IEEE Trans Biomed Eng. 1999 Feb;46(2):169-78. doi: 10.1109/10.740879.
The shapes and firing rates of motor unit action potentials (MUAP's) in an electromyographic (EMG) signal provide an important source of information for the diagnosis of neuromuscular disorders. In order to extract this information from EMG signals recorded at low to moderate force levels, it is required: i) to identify the MUAP's composing the EMG signal, ii) to classify MUAP's with similar shape, and iii) to decompose the superimposed MUAP waveforms into their constituent MUAP's. For the classification of MUAP's two different pattern recognition techniques are presented: i) an artificial neural network (ANN) technique based on unsupervised learning, using a modified version of the self-organizing feature maps (SOFM) algorithm and learning vector quantization (LVQ) and ii) a statistical pattern recognition technique based on the Euclidean distance. A total of 1213 MUAP's obtained from 12 normal subjects, 13 subjects suffering from myopathy, and 15 subjects suffering from motor neuron disease were analyzed. The success rate for the ANN technique was 97.6% and for the statistical technique 95.3%. For the decomposition of the superimposed waveforms, a technique using crosscorrelation for MUAP's alignment, and a combination of Euclidean distance and area measures in order to classify the decomposed waveforms is presented. The success rate for the decomposition procedure was 90%.

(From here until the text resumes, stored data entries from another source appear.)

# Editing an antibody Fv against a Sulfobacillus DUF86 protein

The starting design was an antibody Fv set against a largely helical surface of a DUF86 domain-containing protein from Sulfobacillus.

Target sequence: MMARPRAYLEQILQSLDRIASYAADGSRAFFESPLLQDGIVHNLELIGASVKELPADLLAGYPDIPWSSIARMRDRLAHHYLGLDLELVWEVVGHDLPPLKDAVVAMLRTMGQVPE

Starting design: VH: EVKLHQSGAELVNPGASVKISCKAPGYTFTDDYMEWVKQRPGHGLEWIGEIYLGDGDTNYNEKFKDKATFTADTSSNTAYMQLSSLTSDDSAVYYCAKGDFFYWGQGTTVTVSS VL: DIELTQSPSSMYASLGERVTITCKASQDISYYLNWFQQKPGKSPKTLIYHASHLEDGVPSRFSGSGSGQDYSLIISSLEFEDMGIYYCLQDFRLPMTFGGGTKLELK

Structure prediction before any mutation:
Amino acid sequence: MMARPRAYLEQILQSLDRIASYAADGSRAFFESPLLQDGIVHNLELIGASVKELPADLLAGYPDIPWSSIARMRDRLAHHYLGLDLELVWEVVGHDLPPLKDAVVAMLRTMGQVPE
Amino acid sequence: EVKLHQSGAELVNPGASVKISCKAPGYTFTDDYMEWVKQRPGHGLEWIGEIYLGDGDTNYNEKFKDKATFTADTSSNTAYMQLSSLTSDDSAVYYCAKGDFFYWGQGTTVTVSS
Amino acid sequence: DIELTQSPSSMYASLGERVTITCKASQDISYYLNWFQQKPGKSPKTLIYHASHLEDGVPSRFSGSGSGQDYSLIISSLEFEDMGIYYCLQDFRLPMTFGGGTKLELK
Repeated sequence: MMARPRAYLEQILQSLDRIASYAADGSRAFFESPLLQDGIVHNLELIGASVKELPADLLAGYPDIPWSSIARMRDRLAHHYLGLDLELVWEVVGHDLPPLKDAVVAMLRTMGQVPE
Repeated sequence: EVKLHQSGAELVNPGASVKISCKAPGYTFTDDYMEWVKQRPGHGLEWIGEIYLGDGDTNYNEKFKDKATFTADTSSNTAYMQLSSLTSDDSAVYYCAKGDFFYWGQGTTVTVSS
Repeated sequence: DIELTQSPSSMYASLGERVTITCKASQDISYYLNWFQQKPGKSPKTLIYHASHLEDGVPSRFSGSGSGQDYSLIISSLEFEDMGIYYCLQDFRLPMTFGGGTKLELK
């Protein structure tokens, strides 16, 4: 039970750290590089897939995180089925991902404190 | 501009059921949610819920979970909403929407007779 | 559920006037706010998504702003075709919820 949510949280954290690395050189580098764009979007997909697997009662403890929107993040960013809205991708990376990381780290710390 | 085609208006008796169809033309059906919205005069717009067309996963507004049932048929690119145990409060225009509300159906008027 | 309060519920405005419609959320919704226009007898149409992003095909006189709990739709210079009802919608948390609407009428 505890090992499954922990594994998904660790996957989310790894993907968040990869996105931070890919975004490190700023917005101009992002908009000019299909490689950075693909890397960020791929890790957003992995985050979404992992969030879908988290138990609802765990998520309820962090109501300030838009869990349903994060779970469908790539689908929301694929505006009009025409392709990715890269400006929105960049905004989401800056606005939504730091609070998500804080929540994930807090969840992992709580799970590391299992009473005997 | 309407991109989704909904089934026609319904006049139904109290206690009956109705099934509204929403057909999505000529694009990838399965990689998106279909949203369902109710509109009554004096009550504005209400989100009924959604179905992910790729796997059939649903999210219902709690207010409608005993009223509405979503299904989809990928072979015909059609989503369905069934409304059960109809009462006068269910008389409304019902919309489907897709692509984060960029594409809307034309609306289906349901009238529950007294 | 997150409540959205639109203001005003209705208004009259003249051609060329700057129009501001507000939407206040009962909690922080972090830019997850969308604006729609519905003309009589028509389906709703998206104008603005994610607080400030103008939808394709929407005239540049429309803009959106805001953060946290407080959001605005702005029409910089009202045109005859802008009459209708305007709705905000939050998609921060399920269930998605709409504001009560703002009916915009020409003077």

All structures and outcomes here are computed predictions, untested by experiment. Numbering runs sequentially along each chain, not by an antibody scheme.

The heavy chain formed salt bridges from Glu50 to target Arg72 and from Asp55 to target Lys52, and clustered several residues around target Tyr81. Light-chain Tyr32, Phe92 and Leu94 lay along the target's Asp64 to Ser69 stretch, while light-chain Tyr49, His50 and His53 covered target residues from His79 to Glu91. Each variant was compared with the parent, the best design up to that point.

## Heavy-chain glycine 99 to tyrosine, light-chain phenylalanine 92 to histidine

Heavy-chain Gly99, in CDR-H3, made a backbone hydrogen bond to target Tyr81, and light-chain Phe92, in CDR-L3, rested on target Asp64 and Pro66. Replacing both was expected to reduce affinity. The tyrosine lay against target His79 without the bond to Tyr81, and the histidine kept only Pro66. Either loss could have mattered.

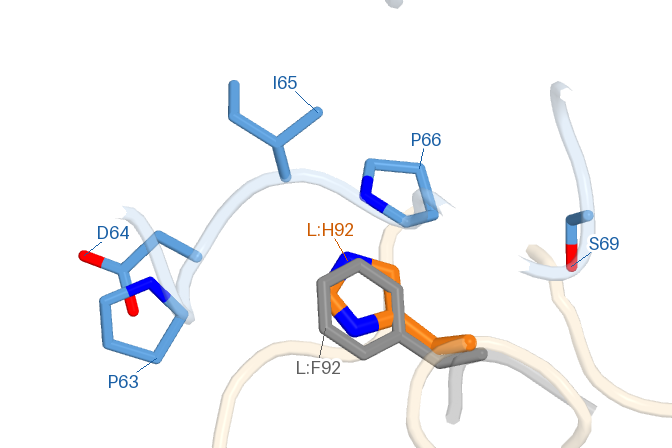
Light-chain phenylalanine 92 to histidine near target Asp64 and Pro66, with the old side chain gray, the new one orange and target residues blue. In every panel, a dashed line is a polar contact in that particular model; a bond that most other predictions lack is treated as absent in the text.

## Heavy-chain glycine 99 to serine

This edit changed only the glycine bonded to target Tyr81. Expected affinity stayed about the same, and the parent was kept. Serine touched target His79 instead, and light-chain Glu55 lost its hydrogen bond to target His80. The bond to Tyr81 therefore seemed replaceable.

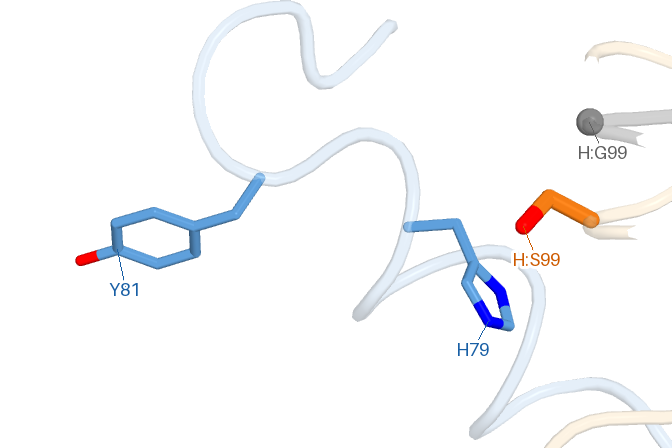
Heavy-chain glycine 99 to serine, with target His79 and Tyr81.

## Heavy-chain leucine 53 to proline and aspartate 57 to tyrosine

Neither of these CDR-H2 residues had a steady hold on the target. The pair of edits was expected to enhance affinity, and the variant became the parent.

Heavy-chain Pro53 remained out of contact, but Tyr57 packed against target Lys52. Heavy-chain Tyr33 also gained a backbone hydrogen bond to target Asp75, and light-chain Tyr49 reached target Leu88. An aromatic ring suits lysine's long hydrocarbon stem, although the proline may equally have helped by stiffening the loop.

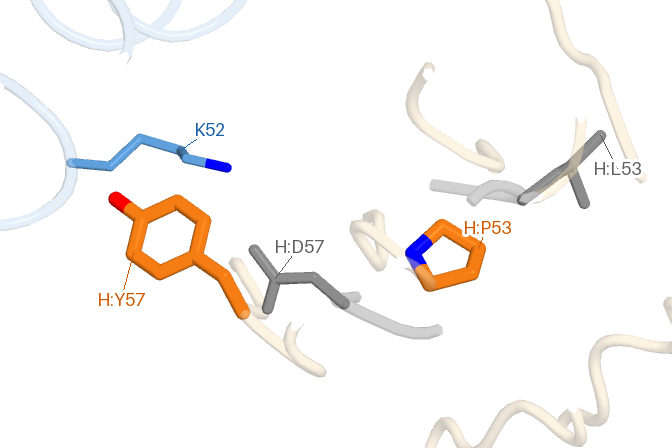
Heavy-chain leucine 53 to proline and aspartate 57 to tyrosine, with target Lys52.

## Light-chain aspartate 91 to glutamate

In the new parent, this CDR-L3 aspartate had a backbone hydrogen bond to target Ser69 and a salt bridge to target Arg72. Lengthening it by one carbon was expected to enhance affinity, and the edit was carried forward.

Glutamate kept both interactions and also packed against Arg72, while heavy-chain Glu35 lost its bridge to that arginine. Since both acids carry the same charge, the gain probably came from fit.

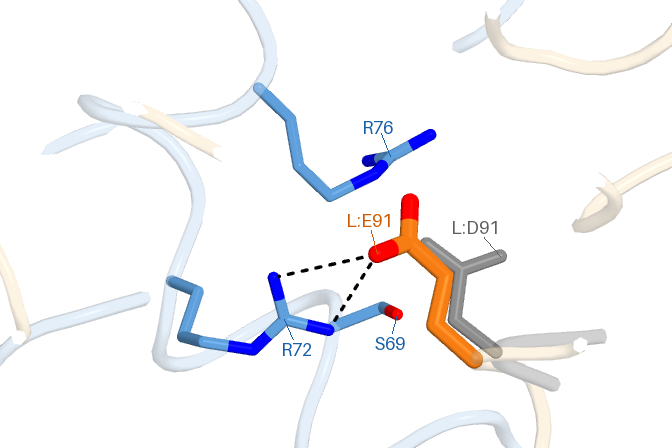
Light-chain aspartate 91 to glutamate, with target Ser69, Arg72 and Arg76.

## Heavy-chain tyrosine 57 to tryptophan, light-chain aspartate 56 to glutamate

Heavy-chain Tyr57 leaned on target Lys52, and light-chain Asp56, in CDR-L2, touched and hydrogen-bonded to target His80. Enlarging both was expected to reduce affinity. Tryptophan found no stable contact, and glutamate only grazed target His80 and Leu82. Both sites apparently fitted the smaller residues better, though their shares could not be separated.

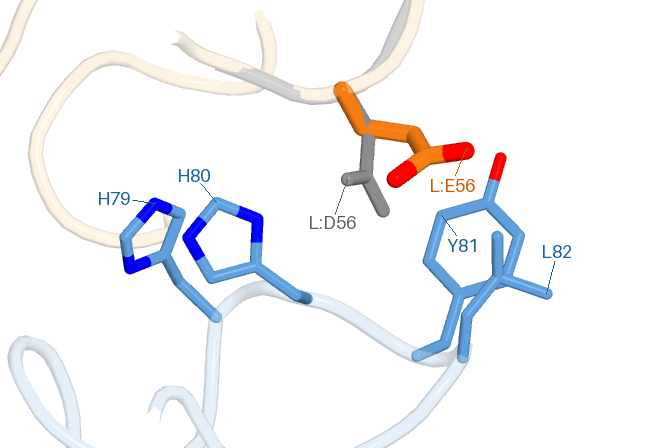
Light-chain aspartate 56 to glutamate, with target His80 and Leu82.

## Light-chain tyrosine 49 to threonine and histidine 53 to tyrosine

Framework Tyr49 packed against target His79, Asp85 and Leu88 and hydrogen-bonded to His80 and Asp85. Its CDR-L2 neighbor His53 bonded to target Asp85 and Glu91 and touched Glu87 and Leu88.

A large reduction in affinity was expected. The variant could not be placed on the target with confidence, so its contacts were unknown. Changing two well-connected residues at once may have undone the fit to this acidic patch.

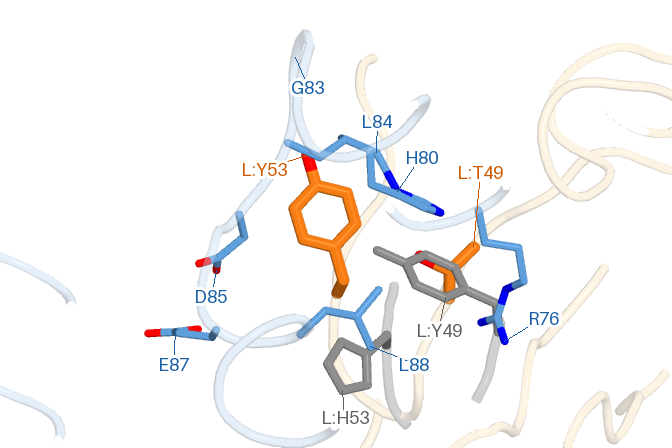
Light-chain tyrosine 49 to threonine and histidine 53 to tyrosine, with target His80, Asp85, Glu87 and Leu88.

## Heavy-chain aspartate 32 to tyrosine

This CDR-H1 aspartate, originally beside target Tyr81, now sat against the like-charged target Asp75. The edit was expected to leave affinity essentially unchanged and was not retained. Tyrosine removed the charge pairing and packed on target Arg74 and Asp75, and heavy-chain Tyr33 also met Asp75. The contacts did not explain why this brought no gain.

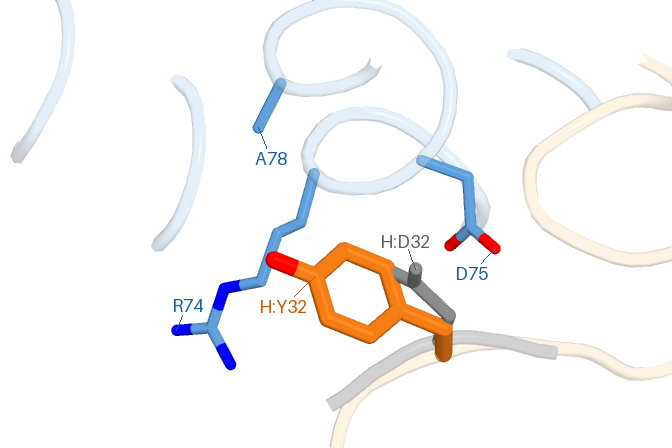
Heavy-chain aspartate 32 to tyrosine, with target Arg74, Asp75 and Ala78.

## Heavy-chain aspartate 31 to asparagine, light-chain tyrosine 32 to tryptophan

肌电图(EMG)信号中运动单位动作电位(MUAP)的形状和发放频率为神经肌肉疾病的诊断提供了重要的信息来源。为了从低至中等用力水平记录的EMG信号中提取这些信息,需要:i)识别构成EMG信号的MUAP;ii)对形状相似的MUAP进行分类;iii)将叠加的MUAP波形分解为其组成的MUAP。对于MUAP的分类,提出了两种不同的模式识别技术:i)基于无监督学习的人工神经网络(ANN)技术,使用自组织特征映射(SOFM)算法和学习矢量量化(LVQ)的改进版本;ii)基于欧几里得距离的统计模式识别技术。共分析了从12名正常受试者、13名患有肌病的受试者和15名患有运动神经元疾病的受试者获得的1213个MUAP。ANN技术的成功率为97.6%,统计技术的成功率为95.3%。对于叠加波形的分解,提出了一种使用互相关进行MUAP对齐的技术,以及一种结合欧几里得距离和面积测量来对分解波形进行分类的技术。分解过程的成功率为90%。